AIM OF THE EXERCISE: Return the data below unchanged, without images.

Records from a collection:
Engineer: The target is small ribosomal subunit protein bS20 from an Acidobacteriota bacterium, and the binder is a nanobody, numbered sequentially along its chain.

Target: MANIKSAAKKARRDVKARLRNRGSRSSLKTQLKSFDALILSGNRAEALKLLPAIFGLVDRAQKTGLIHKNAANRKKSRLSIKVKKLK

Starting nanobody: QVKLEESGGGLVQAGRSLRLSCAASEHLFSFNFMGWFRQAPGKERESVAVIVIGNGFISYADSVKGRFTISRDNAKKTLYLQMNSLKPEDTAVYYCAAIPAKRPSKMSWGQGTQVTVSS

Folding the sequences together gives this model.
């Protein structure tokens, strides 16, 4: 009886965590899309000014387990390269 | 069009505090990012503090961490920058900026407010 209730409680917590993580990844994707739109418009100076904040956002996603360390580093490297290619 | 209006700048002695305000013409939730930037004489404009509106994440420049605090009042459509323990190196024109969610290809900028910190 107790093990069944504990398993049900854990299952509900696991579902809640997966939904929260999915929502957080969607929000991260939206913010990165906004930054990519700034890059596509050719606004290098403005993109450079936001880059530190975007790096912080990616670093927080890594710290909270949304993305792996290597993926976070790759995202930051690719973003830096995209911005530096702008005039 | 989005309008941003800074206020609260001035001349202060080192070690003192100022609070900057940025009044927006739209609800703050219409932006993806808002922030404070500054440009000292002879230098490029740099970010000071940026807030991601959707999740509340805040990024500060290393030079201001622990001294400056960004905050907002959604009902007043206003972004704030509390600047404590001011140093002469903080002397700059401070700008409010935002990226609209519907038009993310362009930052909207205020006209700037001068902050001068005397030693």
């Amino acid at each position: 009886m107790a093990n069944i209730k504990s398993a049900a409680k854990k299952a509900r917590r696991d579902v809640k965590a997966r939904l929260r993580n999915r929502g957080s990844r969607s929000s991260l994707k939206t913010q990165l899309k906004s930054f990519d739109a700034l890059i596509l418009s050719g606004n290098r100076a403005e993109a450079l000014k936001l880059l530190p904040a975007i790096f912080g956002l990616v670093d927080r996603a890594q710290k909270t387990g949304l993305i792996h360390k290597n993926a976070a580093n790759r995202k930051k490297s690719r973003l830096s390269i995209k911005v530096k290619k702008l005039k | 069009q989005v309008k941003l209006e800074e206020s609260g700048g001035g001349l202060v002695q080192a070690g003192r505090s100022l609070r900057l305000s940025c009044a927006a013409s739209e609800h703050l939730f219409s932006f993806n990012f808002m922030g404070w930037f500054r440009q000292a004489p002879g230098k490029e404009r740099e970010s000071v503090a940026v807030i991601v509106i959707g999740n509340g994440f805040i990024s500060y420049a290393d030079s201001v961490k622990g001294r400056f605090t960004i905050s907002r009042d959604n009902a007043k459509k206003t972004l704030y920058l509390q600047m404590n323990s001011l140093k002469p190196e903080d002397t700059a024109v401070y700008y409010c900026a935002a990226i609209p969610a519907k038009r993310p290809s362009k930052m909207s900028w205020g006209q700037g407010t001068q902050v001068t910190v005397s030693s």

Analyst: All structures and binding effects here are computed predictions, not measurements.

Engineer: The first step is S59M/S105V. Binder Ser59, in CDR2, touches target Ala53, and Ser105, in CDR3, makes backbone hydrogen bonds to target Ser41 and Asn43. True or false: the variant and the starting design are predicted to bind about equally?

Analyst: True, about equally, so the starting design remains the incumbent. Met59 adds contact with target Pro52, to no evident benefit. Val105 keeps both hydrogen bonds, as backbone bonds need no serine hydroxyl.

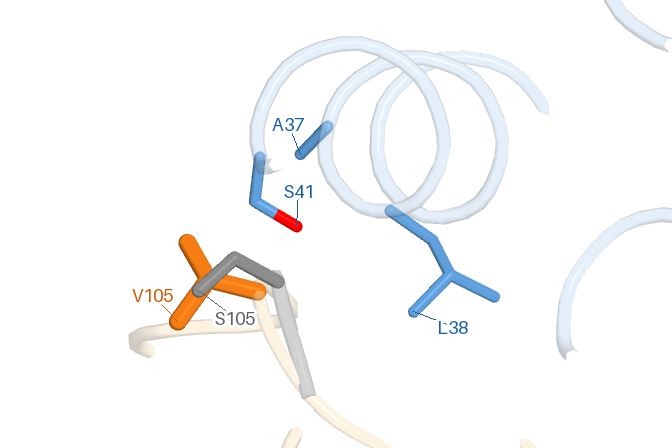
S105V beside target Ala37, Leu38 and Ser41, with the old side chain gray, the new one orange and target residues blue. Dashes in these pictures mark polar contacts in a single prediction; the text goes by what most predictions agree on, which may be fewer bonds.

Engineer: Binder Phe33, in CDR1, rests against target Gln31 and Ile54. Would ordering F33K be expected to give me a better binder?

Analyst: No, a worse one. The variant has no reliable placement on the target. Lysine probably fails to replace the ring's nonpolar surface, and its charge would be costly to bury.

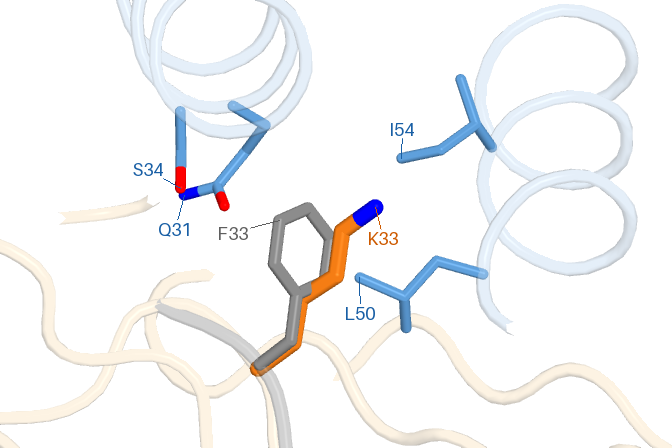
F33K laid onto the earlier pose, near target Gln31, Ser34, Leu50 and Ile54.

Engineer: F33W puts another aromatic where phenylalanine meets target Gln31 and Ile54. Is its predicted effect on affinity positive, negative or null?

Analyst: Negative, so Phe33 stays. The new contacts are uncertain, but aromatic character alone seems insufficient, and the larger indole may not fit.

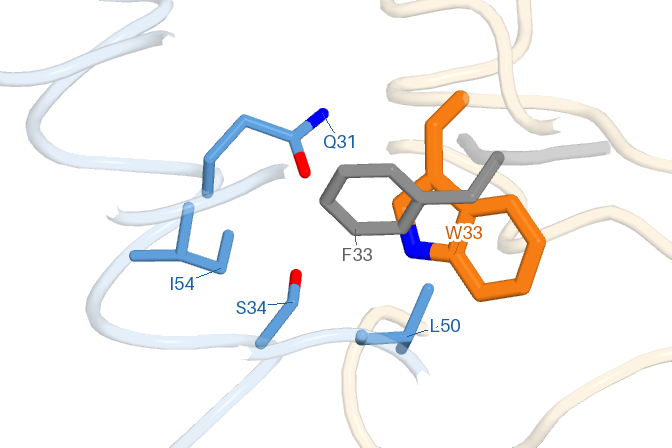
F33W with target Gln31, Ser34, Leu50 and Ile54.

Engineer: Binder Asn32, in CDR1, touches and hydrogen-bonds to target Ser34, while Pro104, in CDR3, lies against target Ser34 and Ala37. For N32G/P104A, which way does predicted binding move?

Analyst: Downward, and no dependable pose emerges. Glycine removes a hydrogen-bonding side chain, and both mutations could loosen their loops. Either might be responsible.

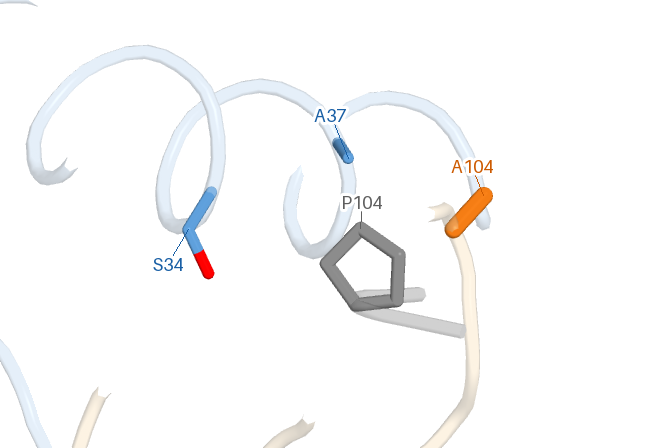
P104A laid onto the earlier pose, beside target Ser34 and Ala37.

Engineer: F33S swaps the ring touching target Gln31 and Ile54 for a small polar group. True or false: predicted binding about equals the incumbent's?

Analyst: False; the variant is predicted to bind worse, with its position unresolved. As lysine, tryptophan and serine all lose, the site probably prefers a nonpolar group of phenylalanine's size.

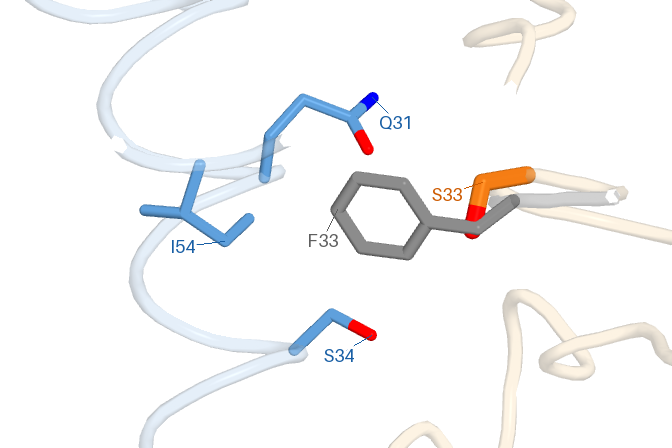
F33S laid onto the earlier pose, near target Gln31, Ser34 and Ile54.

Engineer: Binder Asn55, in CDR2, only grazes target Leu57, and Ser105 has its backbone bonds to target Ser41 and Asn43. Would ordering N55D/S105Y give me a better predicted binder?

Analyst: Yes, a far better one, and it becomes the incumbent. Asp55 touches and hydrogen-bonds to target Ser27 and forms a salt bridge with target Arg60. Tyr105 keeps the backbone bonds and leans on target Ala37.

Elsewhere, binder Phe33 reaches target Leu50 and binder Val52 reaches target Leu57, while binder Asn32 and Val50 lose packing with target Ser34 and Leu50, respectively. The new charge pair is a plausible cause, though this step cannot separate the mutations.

ANSWER FOR THE TASK:
Engineer: The target is small ribosomal subunit protein bS20 from an Acidobacteriota bacterium, and the binder is a nanobody, numbered sequentially along its chain.

Target: MANIKSAAKKARRDVKARLRNRGSRSSLKTQLKSFDALILSGNRAEALKLLPAIFGLVDRAQKTGLIHKNAANRKKSRLSIKVKKLK

Starting nanobody: QVKLEESGGGLVQAGRSLRLSCAASEHLFSFNFMGWFRQAPGKERESVAVIVIGNGFISYADSVKGRFTISRDNAKKTLYLQMNSLKPEDTAVYYCAAIPAKRPSKMSWGQGTQVTVSS

Folding the sequences together gives this model.
């Protein structure tokens, strides 16, 4: 009886965590899309000014387990390269 | 069009505090990012503090961490920058900026407010 209730409680917590993580990844994707739109418009100076904040956002996603360390580093490297290619 | 209006700048002695305000013409939730930037004489404009509106994440420049605090009042459509323990190196024109969610290809900028910190 107790093990069944504990398993049900854990299952509900696991579902809640997966939904929260999915929502957080969607929000991260939206913010990165906004930054990519700034890059596509050719606004290098403005993109450079936001880059530190975007790096912080990616670093927080890594710290909270949304993305792996290597993926976070790759995202930051690719973003830096995209911005530096702008005039 | 989005309008941003800074206020609260001035001349202060080192070690003192100022609070900057940025009044927006739209609800703050219409932006993806808002922030404070500054440009000292002879230098490029740099970010000071940026807030991601959707999740509340805040990024500060290393030079201001622990001294400056960004905050907002959604009902007043206003972004704030509390600047404590001011140093002469903080002397700059401070700008409010935002990226609209519907038009993310362009930052909207205020006209700037001068902050001068005397030693």
């Amino acid at each position: 009886m107790a093990n069944i209730k504990s398993a049900a409680k854990k299952a509900r917590r696991d579902v809640k965590a997966r939904l929260r993580n999915r929502g957080s990844r969607s929000s991260l994707k939206t913010q990165l899309k906004s930054f990519d739109a700034l890059i596509l418009s050719g606004n290098r100076a403005e993109a450079l000014k936001l880059l530190p904040a975007i790096f912080g956002l990616v670093d927080r996603a890594q710290k909270t387990g949304l993305i792996h360390k290597n993926a976070a580093n790759r995202k930051k490297s690719r973003l830096s390269i995209k911005v530096k290619k702008l005039k | 069009q989005v309008k941003l209006e800074e206020s609260g700048g001035g001349l202060v002695q080192a070690g003192r505090s100022l609070r900057l305000s940025c009044a927006a013409s739209e609800h703050l939730f219409s932006f993806n990012f808002m922030g404070w930037f500054r440009q000292a004489p002879g230098k490029e404009r740099e970010s000071v503090a940026v807030i991601v509106i959707g999740n509340g994440f805040i990024s500060y420049a290393d030079s201001v961490k622990g001294r400056f605090t960004i905050s907002r009042d959604n009902a007043k459509k206003t972004l704030y920058l509390q600047m404590n323990s001011l140093k002469p190196e903080d002397t700059a024109v401070y700008y409010c900026a935002a990226i609209p969610a519907k038009r993310p290809s362009k930052m909207s900028w205020g006209q700037g407010t001068q902050v001068t910190v005397s030693s």

Analyst: All structures and binding effects here are computed predictions, not measurements.

Engineer: The first step is S59M/S105V. Binder Ser59, in CDR2, touches target Ala53, and Ser105, in CDR3, makes backbone hydrogen bonds to target Ser41 and Asn43. True or false: the variant and the starting design are predicted to bind about equally?

Analyst: True, about equally, so the starting design remains the incumbent. Met59 adds contact with target Pro52, to no evident benefit. Val105 keeps both hydrogen bonds, as backbone bonds need no serine hydroxyl.

S105V beside target Ala37, Leu38 and Ser41, with the old side chain gray, the new one orange and target residues blue. Dashes in these pictures mark polar contacts in a single prediction; the text goes by what most predictions agree on, which may be fewer bonds.

Engineer: Binder Phe33, in CDR1, rests against target Gln31 and Ile54. Would ordering F33K be expected to give me a better binder?

Analyst: No, a worse one. The variant has no reliable placement on the target. Lysine probably fails to replace the ring's nonpolar surface, and its charge would be costly to bury.

F33K laid onto the earlier pose, near target Gln31, Ser34, Leu50 and Ile54.

Engineer: F33W puts another aromatic where phenylalanine meets target Gln31 and Ile54. Is its predicted effect on affinity positive, negative or null?

Analyst: Negative, so Phe33 stays. The new contacts are uncertain, but aromatic character alone seems insufficient, and the larger indole may not fit.

F33W with target Gln31, Ser34, Leu50 and Ile54.

Engineer: Binder Asn32, in CDR1, touches and hydrogen-bonds to target Ser34, while Pro104, in CDR3, lies against target Ser34 and Ala37. For N32G/P104A, which way does predicted binding move?

Analyst: Downward, and no dependable pose emerges. Glycine removes a hydrogen-bonding side chain, and both mutations could loosen their loops. Either might be responsible.

P104A laid onto the earlier pose, beside target Ser34 and Ala37.

Engineer: F33S swaps the ring touching target Gln31 and Ile54 for a small polar group. True or false: predicted binding about equals the incumbent's?

Analyst: False; the variant is predicted to bind worse, with its position unresolved. As lysine, tryptophan and serine all lose, the site probably prefers a nonpolar group of phenylalanine's size.

F33S laid onto the earlier pose, near target Gln31, Ser34 and Ile54.

Engineer: Binder Asn55, in CDR2, only grazes target Leu57, and Ser105 has its backbone bonds to target Ser41 and Asn43. Would ordering N55D/S105Y give me a better predicted binder?

Analyst: Yes, a far better one, and it becomes the incumbent. Asp55 touches and hydrogen-bonds to target Ser27 and forms a salt bridge with target Arg60. Tyr105 keeps the backbone bonds and leans on target Ala37.

Elsewhere, binder Phe33 reaches target Leu50 and binder Val52 reaches target Leu57, while binder Asn32 and Val50 lose packing with target Ser34 and Leu50, respectively. The new charge pair is a plausible cause, though this step cannot separate the mutations.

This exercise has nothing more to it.